Het staat er letterlijk. Hij is een man. De koning van Babel is een mens. Maar kijk nou eens dieper in die uitermate symbolische taal van deze verzen:
- hij zal ten hemel opstijgen
- hij zal zijn troon boven de sterren van God opzetten
- hij gaat zitten op de berg van de samenkomst
- dan staat er heel letterlijk ‘in de zijden van het noorden’
Dit zijn stuk voor stuk symbolen voor hemelse heerschappij. Je krijgt inderdaad de indruk dat hier een kracht aan het werk is die uitstijgt boven het menselijke. Het is dan toch niet zo vreemd dat men in deze persoon de satan denkt te zien. Het kan toch niet zomaar één of andere koning van Babel zijn?
We moeten echetr niet vergeten dat in vers vier dit een spotlied, met de nadruk op ‘spotlied’, over de koning van Babel genoemd wordt? Er is sprake van een soort humor, die we tegenwoordig bij cabaretiers nog veelvuldig tegenkomen. Vol ironie wordt de pracht en praal, de arrogantie van deze man, de koning van Babel, beschreven. Deze koning, die pretendeert een nieuwe beschaving te brengen, waarvan in al de profetieën in de Bijbel gezegd wordt dat God die zal brengen.
Wat gaat er nou in deze verzen aan al die hoogmoedige ideeën vooraf? ‘Jij overlegde nog wel’. De wildste fantasieën gaan met hem op de loop. Je ziet die komende wereldheerser al in zijn palijs in Bagdad zitten. Zijn gedachten nemen een vlucht. Hij ziet zich al in zijn meest supersonische jet opstijgen om te vliegen naar die berg, waar het godsdienstige volk samenkomt. Hij heeft voor hen de tempel al laten bouwen en hij treedt in zijn dagdromen daar al binnen en….. Wreed wordt hij uit zijn dromen opgeschrikt.

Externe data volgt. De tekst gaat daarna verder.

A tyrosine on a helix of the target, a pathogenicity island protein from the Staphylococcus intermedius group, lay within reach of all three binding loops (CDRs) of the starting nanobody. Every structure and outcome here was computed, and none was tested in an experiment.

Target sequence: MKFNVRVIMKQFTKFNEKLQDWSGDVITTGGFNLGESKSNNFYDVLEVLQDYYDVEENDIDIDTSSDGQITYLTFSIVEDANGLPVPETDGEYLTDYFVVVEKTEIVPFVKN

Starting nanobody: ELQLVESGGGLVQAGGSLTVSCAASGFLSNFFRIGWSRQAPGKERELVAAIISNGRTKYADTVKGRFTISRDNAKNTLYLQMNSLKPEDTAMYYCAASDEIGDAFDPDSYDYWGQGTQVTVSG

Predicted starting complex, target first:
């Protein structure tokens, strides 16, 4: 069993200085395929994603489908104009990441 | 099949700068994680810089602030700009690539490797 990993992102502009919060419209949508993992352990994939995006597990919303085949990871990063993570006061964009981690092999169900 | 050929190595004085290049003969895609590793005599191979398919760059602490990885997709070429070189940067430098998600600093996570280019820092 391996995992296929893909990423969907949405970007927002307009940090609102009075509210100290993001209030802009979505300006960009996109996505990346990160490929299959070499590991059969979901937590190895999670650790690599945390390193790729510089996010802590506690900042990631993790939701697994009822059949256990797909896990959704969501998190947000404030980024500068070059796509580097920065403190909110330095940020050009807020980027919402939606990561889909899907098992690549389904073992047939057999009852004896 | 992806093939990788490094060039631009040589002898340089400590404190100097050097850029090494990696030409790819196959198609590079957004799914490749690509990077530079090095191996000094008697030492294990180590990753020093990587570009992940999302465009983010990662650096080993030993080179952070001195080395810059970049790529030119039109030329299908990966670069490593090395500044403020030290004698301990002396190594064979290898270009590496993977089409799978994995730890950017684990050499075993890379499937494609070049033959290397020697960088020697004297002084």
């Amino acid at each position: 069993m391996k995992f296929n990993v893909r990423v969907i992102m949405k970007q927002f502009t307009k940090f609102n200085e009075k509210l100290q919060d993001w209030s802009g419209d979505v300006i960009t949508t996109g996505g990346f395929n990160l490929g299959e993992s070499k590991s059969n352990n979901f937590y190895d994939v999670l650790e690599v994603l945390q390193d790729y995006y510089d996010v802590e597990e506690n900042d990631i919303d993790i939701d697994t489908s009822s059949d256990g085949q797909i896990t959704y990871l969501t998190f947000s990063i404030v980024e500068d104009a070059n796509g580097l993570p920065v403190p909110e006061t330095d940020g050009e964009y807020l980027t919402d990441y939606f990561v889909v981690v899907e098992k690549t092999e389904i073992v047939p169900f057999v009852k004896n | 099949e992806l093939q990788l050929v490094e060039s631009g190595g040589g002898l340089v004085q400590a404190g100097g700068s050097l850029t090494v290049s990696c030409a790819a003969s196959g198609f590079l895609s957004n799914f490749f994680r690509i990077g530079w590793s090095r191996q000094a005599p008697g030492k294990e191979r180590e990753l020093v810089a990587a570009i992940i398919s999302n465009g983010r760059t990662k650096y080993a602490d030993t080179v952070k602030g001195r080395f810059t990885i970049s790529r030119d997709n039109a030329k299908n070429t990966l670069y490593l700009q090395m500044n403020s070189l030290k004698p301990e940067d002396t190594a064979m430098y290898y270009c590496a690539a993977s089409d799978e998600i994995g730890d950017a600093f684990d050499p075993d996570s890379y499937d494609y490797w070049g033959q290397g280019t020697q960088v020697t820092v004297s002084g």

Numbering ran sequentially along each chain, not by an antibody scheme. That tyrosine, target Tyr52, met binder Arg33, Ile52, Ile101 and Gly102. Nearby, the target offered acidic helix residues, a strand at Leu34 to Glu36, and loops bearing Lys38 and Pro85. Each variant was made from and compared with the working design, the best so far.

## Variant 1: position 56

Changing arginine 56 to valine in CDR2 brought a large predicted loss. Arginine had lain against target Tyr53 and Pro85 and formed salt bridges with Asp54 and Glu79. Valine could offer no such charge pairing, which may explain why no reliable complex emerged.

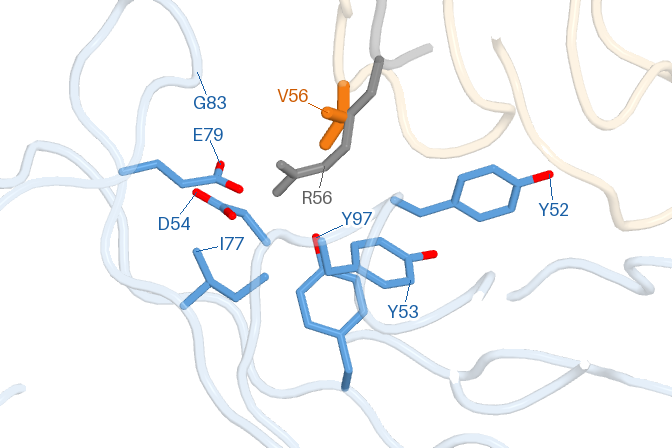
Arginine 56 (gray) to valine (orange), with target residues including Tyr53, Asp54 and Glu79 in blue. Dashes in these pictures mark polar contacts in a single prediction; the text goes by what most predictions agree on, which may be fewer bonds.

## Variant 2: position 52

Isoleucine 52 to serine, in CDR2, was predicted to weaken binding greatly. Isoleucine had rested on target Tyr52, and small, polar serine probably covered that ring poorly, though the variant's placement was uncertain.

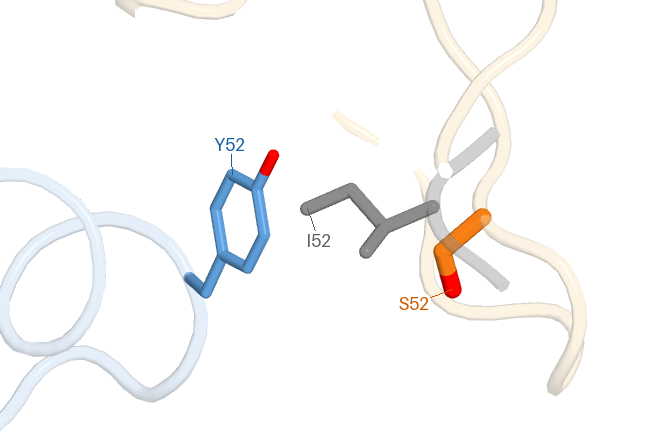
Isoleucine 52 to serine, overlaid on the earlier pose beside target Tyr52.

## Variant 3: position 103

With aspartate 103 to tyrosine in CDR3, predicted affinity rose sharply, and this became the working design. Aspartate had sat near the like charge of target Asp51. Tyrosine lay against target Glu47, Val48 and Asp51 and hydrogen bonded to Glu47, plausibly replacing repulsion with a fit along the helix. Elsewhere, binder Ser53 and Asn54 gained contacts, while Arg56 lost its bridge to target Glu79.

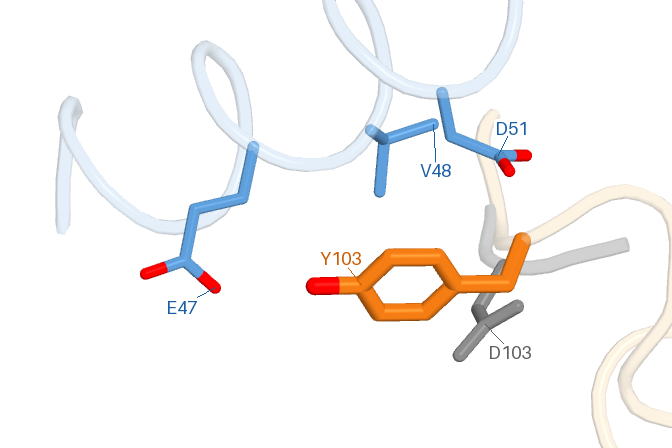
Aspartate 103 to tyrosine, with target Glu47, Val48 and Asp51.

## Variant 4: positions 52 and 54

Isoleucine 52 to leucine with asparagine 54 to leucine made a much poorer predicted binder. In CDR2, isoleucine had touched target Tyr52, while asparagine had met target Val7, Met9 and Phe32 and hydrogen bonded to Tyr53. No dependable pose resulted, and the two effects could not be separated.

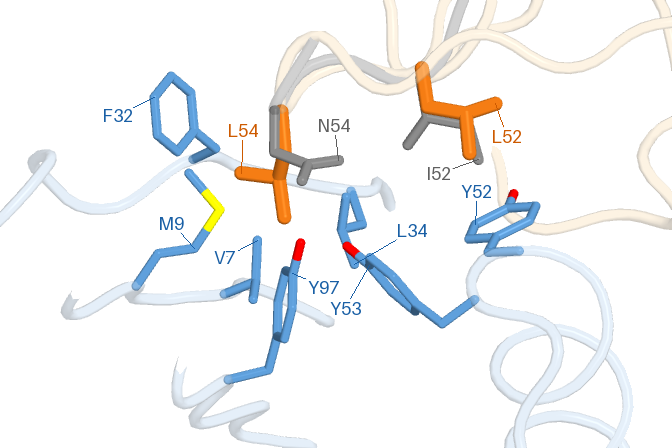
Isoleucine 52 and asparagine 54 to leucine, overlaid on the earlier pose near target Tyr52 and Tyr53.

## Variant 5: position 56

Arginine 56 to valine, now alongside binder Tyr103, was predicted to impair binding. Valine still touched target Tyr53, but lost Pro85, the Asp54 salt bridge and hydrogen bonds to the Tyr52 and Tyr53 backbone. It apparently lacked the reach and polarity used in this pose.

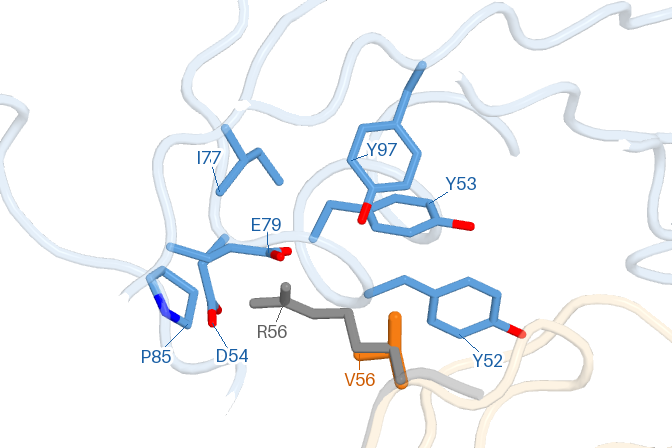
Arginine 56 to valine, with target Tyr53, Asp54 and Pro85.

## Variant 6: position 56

De zangers van het spotlied beschrijven zo zijn overpeinzingen. Het grote probleem is dat hij ook inderdaad zijn dagdromen waar zal maken. Hij zal zich in de tempel van God zetelen om zich te laten aanbidden als god (2 Thessalonica 2: 4). Is dat nu ook letterlijk wat hier beschreven wordt?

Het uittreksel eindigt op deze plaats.